Earlier in 2021 and 2022 the appointment of nominees was mandated by Sebi for demat accounts and mutual fund folios.
Comments and suggestions on the draft circular along can be sent by September 02, 2025.
Investing in mutual funds and stocks can contribute greatly to one’s financial stability, and investors often try to extend the stability to their next of kin through the transmission process. The Securities Exchange Board of India has also tried to ease the transmission process for mutual fund units and stocks.
The market regulator has proposed to make the transmission of securities from the nominee to the legal heir simpler. The market regulator has also urged members of the public to send their comments and suggestions on the draft circular along with the rationale for their suggestions by September 02, 2025.
Sebi said in the draft circular that it has made efforts to streamline the process for appointing a nominee for the transmission of securities. The nominee acts as a trustee for the securities bought by the original investor and then facilitates the transmission of the securities to the legal heir.
Notably, in 2021 the market regulator made providing ‘choice of nomination’ mandatory for all demat accounts opened after October 01, 2021. A similar system of nomination was also made mandatory for Mutual Fund units from October 01, 2022.
The market watchdog mandated the appointment of a nominee so that the market intermediary is freed of its responsibility once the securities lying with it are transmitted to a nominee in the event the original investor passes away.
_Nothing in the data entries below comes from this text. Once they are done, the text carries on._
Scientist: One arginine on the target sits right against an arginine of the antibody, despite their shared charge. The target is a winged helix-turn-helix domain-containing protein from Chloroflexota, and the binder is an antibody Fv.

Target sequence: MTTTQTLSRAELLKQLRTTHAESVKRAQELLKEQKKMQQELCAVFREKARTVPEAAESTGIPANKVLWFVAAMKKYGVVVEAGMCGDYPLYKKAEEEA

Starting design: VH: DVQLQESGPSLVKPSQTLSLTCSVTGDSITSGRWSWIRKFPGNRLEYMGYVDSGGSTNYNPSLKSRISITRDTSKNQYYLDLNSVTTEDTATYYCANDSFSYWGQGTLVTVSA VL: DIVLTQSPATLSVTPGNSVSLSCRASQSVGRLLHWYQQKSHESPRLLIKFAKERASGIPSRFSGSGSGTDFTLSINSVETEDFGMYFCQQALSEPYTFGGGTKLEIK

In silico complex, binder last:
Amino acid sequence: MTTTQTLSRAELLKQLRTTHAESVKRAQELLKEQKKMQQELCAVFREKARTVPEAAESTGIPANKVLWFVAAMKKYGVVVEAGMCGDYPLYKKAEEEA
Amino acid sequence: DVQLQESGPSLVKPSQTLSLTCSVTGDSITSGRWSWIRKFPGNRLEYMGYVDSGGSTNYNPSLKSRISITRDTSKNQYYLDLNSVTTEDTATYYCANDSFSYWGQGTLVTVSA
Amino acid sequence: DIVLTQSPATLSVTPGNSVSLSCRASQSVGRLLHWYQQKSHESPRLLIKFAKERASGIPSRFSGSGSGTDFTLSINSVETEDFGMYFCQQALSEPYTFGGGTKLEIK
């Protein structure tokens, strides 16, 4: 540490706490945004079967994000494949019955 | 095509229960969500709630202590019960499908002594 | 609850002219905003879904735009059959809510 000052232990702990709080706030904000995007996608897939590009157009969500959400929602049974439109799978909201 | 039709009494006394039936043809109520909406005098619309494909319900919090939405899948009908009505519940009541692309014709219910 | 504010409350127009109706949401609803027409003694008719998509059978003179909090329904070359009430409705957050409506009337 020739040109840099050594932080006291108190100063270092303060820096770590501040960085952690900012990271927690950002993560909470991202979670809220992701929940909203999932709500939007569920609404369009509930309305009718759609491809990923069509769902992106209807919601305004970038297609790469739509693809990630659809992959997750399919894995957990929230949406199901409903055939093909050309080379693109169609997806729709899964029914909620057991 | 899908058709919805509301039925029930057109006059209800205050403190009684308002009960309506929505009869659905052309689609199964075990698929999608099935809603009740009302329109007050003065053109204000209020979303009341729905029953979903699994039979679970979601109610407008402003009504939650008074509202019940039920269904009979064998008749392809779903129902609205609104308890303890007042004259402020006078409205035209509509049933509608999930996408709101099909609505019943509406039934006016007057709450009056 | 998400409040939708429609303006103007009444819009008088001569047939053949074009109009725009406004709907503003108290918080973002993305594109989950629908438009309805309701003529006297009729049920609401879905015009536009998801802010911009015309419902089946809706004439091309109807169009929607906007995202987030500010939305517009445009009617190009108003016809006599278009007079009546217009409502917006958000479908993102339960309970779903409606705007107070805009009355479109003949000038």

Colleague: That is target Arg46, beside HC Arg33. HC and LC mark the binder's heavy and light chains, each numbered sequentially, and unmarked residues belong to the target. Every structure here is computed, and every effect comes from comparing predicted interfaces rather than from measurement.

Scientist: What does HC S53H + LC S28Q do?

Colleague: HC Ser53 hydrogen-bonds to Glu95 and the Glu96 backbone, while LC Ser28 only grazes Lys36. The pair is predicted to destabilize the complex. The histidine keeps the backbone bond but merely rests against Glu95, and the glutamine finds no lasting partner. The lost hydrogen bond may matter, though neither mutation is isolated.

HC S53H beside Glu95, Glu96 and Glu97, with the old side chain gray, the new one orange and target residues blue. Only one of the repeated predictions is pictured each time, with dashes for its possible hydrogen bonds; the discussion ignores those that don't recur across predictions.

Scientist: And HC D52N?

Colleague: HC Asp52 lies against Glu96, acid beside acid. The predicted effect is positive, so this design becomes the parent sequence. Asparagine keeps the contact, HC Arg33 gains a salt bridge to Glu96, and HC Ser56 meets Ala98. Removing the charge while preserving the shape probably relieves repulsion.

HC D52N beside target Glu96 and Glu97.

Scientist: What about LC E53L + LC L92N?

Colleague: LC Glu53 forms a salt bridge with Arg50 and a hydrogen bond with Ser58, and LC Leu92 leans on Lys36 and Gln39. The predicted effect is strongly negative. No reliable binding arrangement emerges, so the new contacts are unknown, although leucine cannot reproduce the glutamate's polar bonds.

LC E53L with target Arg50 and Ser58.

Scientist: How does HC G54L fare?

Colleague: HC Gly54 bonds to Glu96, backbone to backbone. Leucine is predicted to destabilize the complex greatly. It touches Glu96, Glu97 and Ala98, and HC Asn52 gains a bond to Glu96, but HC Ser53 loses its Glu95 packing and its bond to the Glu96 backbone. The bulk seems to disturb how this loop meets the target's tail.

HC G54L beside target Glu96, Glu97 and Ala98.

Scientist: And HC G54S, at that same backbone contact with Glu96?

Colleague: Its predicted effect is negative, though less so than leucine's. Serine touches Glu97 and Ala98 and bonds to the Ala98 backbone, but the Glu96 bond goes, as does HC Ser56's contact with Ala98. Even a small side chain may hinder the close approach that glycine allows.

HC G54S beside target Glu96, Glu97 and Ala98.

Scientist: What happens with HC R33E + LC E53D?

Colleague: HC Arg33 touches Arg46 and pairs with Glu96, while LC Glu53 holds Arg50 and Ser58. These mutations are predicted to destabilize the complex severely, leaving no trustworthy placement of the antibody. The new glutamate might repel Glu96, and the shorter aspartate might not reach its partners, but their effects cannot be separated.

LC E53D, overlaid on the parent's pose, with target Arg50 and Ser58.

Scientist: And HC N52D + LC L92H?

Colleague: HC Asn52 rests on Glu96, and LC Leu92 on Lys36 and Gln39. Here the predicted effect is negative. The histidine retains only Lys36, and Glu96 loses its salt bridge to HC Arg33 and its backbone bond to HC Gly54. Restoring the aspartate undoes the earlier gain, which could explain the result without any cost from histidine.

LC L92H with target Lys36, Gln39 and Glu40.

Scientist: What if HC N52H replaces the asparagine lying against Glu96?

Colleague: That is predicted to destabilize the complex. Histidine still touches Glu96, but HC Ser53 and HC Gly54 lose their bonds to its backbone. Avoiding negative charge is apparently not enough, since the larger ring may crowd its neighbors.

The market regulator identified a problem wherein the nominee may get assessed for tax while facilitating the transmission of securities to the legal heir. This happens as such transmissions are not reported properly and may be considered a sale of securities, resulting in capital gains.
The market watchdog stated that the levy of capital gains tax on the nominee is not ‘appropriate’ because the securities ultimately belong to the legal heir and are only transmitted by the nominee.
“Currently, transmission of securities from nominee to legal heir (in case the original security holder has provided nomination details) is not properly reported and may be considered as normal sale of securities and hence capital gain arising out of such transmission may be considered taxable in the hands of the nominee (transferor),” Sebi said.
To solve this problem, Sebi has proposed that a ‘standard reason code’ called “TLH” (Transmission to Legal Heirs) should be used by market intermediaries while reporting the transmission of such securities to the Central Board of Direct Taxes (CBDT), The proposal was made after consultation with several industry stakeholders and a working group comprising Registrars to an Issue and Share Transfer Agents (RTAs).
“Based on the discussions and various interactions, a proposal has been submitted by the working group wherein the reporting entities can use the reason code “TLH” (i.e. Transmission to Legal Heirs), while reporting the transactions related to transmission of securities from nominee to legal heir to the Central Board of Direct Taxes (CBDT),” Sebi said.
The market regulator urged several industry stakeholders such as RTAs, Listed Issuers, Depositories and Depository Participants to take note of the proposed changes and undertake amendments to implement the proposal after three months from the date of issuing the circular.